[Start of Attachment]
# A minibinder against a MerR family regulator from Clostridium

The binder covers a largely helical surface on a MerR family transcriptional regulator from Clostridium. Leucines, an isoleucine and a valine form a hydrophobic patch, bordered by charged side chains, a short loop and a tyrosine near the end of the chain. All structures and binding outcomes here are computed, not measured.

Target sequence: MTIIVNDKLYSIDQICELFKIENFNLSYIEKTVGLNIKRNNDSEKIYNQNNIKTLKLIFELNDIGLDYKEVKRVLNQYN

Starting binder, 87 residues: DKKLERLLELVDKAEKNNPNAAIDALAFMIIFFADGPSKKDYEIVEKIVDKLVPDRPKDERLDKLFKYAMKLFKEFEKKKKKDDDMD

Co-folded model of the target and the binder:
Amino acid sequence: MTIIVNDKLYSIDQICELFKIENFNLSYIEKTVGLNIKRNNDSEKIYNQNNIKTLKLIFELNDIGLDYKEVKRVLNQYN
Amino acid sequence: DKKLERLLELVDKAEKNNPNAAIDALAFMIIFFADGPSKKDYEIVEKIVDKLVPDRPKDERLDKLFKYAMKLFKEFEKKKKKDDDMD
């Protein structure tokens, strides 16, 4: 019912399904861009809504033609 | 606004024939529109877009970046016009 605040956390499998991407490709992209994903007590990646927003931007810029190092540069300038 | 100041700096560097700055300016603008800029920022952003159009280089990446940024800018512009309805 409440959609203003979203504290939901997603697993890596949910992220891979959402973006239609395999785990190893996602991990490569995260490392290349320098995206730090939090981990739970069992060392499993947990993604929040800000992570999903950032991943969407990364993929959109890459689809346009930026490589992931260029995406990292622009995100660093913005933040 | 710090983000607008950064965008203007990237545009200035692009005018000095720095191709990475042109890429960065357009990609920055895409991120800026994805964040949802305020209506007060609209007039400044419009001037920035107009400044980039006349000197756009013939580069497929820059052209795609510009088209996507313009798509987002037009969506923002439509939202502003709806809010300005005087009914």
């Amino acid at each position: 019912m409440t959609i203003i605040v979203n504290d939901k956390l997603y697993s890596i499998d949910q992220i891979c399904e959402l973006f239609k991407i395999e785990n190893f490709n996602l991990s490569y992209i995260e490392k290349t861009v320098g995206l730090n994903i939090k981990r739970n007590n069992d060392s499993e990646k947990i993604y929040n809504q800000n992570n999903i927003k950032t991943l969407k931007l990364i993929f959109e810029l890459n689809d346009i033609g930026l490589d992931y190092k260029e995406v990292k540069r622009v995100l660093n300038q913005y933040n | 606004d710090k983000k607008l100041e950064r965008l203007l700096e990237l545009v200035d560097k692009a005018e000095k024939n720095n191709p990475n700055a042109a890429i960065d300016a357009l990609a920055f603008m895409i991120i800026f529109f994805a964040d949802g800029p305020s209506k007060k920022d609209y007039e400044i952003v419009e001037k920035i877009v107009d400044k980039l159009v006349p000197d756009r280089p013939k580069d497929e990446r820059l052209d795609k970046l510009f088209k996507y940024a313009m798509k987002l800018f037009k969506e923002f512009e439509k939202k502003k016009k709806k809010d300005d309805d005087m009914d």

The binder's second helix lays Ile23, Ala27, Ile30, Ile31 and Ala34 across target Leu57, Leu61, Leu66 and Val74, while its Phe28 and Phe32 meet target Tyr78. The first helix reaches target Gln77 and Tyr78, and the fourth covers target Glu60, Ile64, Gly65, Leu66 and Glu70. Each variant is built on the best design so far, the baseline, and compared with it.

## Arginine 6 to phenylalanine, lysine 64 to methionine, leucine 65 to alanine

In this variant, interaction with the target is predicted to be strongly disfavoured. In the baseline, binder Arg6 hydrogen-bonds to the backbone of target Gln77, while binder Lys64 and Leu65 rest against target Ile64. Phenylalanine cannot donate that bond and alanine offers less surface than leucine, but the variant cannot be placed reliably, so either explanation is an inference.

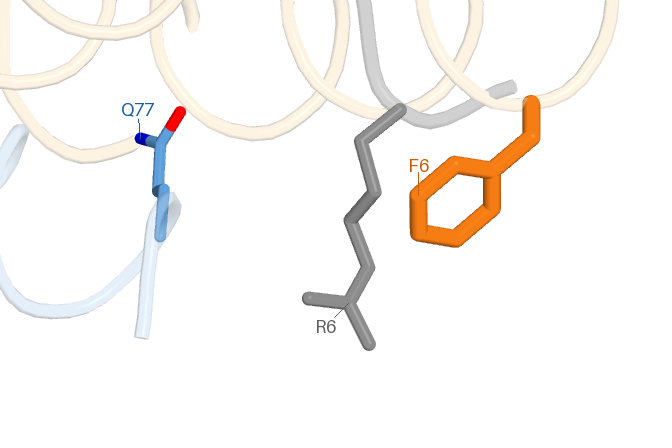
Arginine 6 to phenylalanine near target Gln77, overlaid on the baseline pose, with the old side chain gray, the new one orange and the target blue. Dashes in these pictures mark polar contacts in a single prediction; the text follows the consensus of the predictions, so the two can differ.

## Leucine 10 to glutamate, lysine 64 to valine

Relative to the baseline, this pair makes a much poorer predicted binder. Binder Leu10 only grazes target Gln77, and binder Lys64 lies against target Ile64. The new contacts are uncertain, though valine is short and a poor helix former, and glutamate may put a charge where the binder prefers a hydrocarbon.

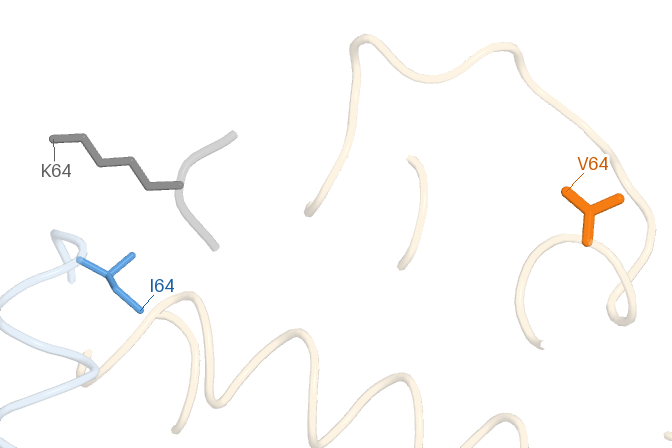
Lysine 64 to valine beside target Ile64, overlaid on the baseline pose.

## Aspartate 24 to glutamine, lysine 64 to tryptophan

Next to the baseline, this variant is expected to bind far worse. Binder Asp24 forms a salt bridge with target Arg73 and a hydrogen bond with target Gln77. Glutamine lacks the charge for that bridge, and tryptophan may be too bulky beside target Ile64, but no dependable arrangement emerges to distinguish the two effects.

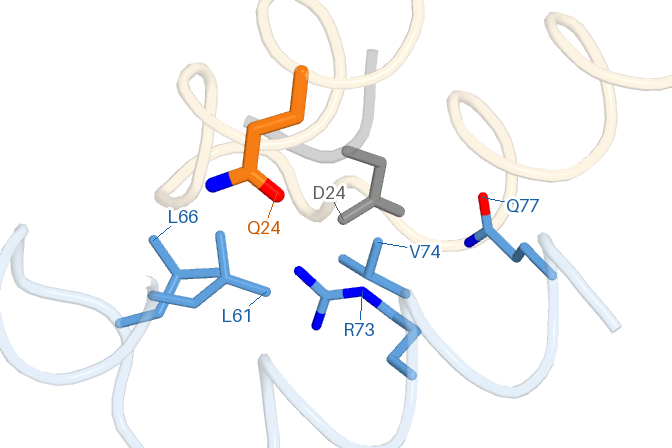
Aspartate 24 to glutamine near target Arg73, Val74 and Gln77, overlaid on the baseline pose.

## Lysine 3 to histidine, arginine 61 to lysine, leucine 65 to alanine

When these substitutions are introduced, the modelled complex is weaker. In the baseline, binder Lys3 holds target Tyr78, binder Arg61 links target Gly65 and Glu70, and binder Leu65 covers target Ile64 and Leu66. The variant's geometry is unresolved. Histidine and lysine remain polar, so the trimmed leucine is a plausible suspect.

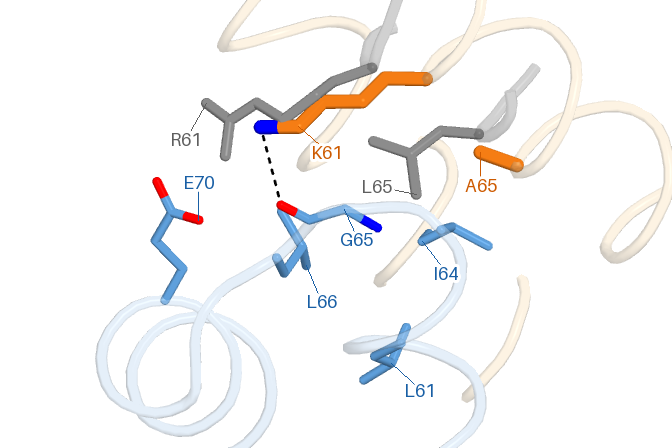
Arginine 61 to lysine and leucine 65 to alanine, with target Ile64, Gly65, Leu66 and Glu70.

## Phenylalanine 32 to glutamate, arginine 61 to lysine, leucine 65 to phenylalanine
[End of Attachment]
[Start of Attachment]
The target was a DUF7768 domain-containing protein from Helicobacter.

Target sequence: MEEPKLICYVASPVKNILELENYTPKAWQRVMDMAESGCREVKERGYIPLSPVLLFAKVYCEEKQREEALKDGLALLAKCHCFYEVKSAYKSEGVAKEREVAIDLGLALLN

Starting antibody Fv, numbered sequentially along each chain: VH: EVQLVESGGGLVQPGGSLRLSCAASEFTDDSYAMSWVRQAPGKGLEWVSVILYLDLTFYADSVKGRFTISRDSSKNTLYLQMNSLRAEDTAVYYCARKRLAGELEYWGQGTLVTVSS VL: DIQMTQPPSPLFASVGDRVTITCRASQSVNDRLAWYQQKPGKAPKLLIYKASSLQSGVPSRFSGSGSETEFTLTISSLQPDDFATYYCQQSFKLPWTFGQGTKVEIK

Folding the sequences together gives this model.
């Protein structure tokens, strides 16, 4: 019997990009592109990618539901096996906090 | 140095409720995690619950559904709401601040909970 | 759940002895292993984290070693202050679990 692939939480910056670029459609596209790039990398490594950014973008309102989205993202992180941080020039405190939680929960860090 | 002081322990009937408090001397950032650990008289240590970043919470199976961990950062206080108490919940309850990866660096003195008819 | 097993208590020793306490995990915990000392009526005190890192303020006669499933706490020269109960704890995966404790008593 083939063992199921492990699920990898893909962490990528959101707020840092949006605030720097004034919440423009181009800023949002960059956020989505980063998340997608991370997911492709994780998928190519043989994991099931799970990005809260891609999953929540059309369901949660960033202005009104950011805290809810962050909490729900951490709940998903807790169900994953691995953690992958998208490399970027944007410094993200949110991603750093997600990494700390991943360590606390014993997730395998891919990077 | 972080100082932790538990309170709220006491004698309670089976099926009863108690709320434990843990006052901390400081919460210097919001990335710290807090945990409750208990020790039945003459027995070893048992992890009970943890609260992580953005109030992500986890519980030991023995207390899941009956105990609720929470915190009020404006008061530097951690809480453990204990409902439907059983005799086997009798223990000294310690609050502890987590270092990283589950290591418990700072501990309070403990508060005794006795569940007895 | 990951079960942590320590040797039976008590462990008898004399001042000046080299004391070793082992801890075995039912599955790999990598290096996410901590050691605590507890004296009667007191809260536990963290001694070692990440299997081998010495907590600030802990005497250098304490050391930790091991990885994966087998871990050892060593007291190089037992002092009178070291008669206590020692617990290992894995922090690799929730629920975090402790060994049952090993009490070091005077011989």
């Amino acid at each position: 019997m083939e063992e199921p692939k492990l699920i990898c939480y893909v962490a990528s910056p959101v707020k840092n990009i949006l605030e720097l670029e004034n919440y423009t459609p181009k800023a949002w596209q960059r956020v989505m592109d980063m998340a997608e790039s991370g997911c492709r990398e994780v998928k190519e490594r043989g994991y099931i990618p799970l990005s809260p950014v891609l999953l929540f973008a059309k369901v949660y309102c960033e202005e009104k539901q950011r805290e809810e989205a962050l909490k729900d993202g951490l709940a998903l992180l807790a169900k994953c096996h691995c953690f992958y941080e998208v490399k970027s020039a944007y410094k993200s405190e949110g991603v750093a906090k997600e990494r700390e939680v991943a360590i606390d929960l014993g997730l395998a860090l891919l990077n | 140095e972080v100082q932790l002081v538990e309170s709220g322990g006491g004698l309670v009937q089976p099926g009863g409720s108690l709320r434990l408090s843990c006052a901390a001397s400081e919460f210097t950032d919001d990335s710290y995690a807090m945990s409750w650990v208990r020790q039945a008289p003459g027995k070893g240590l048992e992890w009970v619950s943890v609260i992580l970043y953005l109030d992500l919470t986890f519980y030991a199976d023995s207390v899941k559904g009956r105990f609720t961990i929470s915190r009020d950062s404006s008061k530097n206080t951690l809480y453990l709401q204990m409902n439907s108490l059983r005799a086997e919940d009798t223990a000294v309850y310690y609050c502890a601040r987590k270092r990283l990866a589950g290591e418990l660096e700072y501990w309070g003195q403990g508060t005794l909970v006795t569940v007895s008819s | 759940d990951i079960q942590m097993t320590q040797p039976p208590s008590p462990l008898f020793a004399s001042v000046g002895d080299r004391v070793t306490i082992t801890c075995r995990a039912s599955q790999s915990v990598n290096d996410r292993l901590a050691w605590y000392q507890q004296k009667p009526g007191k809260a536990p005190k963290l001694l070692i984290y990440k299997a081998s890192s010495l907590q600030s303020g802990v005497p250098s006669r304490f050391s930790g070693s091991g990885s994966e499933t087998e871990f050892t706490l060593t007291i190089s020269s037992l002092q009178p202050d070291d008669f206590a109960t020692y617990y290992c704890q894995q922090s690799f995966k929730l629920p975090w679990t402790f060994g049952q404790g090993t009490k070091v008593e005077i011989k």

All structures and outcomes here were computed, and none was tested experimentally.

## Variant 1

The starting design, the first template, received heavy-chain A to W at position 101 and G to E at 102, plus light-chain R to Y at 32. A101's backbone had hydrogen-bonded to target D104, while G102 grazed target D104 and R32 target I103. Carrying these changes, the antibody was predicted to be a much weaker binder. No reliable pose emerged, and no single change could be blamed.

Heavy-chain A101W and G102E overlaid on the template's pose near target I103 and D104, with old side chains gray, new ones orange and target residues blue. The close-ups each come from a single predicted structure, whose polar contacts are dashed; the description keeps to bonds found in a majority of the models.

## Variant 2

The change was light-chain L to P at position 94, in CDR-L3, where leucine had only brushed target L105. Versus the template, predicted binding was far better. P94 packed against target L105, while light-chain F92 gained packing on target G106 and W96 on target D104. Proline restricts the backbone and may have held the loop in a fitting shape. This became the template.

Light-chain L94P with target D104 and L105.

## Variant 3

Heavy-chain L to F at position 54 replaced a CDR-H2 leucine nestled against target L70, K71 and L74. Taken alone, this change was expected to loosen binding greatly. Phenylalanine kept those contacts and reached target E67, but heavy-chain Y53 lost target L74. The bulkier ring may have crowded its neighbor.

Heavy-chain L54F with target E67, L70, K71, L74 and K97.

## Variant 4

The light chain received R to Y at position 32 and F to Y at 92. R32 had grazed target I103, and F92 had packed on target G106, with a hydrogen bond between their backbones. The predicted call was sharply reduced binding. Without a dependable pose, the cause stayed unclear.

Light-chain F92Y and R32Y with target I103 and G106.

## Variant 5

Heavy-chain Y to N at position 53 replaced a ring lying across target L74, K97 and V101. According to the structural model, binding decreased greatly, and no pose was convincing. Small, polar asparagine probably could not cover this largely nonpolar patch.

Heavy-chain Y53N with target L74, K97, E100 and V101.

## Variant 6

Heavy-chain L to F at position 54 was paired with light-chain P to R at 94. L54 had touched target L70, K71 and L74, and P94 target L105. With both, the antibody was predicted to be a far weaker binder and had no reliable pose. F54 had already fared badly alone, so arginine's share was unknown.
[End of Attachment]
> **Problem requirements**
Your answer should be every line from the material above in which the word "across" appears.

> **Exercise solution**
The binder's second helix lays Ile23, Ala27, Ile30, Ile31 and Ala34 across target Leu57, Leu61, Leu66 and Val74, while its Phe28 and Phe32 meet target Tyr78. The first helix reaches target Gln77 and Tyr78, and the fourth covers target Glu60, Ile64, Gly65, Leu66 and Glu70. Each variant is built on the best design so far, the baseline, and compared with it.
Heavy-chain Y to N at position 53 replaced a ring lying across target L74, K97 and V101. According to the structural model, binding decreased greatly, and no pose was convincing. Small, polar asparagine probably could not cover this largely nonpolar patch.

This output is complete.